I'm trying to create an app to search my company's ColdFusion codebase. I'd like to be able to do intelligent searches, for example: find where a function is defined (and not hit everywhere the function is called). In order to do this, I'd need to parse the ColdFusion code to identify things like function declarations, function calls, database queries, etc.

I've looked into using lex and yacc, but I've never used them before and the learning curve seems very steep. I'm hoping there is something already out there that I could use. My other option is a mess of difficult-to-maintain regex-spaghetti code, which I want to avoid.

Foi útil?

Solução

I used the source to CFEclipse, since it is open source and has a parser.

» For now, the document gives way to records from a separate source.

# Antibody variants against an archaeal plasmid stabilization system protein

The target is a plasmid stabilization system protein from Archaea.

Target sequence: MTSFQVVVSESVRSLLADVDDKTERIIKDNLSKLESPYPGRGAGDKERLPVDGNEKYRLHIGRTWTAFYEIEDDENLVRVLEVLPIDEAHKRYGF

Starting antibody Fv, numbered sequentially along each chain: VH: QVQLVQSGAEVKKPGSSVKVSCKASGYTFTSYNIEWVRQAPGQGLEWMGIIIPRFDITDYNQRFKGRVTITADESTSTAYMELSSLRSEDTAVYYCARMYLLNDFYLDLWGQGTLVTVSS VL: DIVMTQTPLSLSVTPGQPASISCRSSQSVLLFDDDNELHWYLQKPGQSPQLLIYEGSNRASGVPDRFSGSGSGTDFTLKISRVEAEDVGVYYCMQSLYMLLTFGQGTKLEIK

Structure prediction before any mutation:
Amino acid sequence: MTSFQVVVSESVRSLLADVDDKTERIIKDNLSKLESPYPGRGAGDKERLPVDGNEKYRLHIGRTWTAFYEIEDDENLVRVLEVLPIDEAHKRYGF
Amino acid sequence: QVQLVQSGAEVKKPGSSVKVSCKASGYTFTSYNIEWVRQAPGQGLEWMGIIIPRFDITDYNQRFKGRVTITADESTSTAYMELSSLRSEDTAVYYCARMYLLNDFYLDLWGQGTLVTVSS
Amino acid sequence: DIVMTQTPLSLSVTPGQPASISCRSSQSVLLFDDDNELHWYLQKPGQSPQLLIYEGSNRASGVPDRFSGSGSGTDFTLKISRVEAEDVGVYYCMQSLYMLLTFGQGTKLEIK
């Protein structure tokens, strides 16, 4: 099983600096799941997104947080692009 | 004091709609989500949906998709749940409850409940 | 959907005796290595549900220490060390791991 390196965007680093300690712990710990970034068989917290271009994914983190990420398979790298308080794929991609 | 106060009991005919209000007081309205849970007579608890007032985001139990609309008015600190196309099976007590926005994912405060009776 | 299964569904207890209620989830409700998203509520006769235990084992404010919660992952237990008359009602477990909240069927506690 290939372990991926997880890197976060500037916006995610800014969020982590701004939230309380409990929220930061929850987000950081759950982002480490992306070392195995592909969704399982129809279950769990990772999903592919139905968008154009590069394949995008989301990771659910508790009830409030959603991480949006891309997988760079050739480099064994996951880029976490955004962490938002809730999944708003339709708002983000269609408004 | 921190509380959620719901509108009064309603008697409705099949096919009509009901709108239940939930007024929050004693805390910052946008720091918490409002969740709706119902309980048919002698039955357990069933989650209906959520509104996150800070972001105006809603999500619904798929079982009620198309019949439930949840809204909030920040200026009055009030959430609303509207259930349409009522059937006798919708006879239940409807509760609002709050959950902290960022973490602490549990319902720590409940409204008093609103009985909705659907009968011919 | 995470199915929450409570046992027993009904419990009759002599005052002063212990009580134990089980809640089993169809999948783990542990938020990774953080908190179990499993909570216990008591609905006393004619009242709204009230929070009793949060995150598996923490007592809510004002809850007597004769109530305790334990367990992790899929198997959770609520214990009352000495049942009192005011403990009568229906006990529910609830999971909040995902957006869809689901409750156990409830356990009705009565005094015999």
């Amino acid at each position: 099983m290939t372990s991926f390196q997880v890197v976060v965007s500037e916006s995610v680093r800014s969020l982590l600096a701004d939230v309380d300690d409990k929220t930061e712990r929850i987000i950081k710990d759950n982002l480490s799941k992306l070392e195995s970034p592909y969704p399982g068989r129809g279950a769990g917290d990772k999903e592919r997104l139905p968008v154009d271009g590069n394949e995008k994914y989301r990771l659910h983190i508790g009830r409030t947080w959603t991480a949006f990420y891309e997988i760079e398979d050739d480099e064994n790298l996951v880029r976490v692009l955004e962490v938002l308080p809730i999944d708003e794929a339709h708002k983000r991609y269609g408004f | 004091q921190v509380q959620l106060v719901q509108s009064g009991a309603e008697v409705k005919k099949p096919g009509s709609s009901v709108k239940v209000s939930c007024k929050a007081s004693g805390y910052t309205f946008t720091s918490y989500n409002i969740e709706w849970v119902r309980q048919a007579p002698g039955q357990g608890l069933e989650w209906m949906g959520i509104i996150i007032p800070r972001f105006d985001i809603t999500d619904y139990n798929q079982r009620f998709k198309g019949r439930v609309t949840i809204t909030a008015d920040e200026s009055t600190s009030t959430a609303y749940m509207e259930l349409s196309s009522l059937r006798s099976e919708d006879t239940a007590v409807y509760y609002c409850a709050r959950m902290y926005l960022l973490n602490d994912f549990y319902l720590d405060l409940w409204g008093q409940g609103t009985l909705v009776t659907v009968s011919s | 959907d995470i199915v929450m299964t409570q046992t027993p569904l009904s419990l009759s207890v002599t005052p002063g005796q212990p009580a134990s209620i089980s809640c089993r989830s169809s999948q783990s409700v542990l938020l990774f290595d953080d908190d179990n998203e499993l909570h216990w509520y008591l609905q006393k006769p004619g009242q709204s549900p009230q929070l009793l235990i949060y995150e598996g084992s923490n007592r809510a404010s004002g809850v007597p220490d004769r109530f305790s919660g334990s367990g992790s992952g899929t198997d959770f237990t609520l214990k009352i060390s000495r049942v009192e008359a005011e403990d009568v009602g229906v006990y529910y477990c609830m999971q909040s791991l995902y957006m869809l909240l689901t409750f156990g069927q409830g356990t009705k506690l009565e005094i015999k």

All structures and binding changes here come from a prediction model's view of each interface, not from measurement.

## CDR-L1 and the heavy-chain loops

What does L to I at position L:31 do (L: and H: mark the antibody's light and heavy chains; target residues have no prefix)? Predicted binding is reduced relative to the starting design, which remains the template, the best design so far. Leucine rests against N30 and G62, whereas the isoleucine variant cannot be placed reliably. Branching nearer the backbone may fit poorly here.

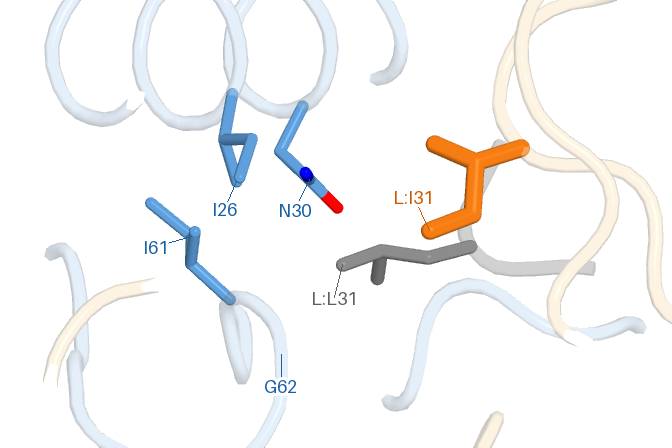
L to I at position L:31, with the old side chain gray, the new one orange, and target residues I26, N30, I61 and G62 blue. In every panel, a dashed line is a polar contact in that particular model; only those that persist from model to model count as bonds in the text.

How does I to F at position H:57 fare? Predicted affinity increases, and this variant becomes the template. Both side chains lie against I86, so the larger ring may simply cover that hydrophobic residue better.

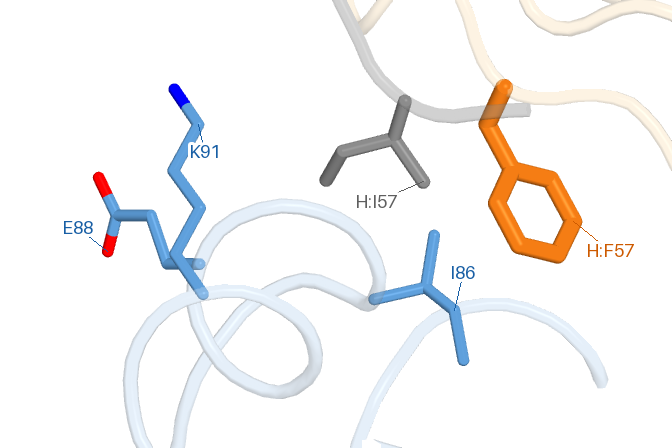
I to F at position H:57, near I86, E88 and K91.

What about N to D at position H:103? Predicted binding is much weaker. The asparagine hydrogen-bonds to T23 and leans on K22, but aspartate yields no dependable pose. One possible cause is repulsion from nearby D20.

Not sure about the legality of this if we were selling/redistributing it, but we're only using it for an internal tool.

Outras dicas

Writing parsers for real langauges is usually difficult because they contain constructs that Lex and Yacc often don't handle well, e.g., the langauge isn't LALR(1). ColdFusion might be easier than some because of its XML-like style.

If you want to build a sophisticated parser quickly, you might consider using our DMS Software Reengineering Toolkit which has GLR parsing support.

If you want to avoid writing your own or hacking all those Regexps, you could consider our Source Code Search Engine. It has language-sensitive parsers and can search across very large source code bases very quickly. One of its "language sensitive" parsers is AdhocText, which is designed to handle "generic" programming languages such as those you might find in a random programming book; it even understands XML-like tags such as ColdFusion has. You can download a evaluation version from the link provided to try it.

EDIT 4/3/2010: A recent feature added to the SCSE is the ability to tag definitions and uses separately. That would address the OP's desire to find the function definition rather than all the calls.

None existed. Since ColdFusion is more like scripts than code, I'd imagine it'll be hard to write a parser for it.

ColdFusion Builder can parse CFM/CFC to an outline in Eclipse. Maybe you can do some research on whether a CF Builder plugin can do what you want to do.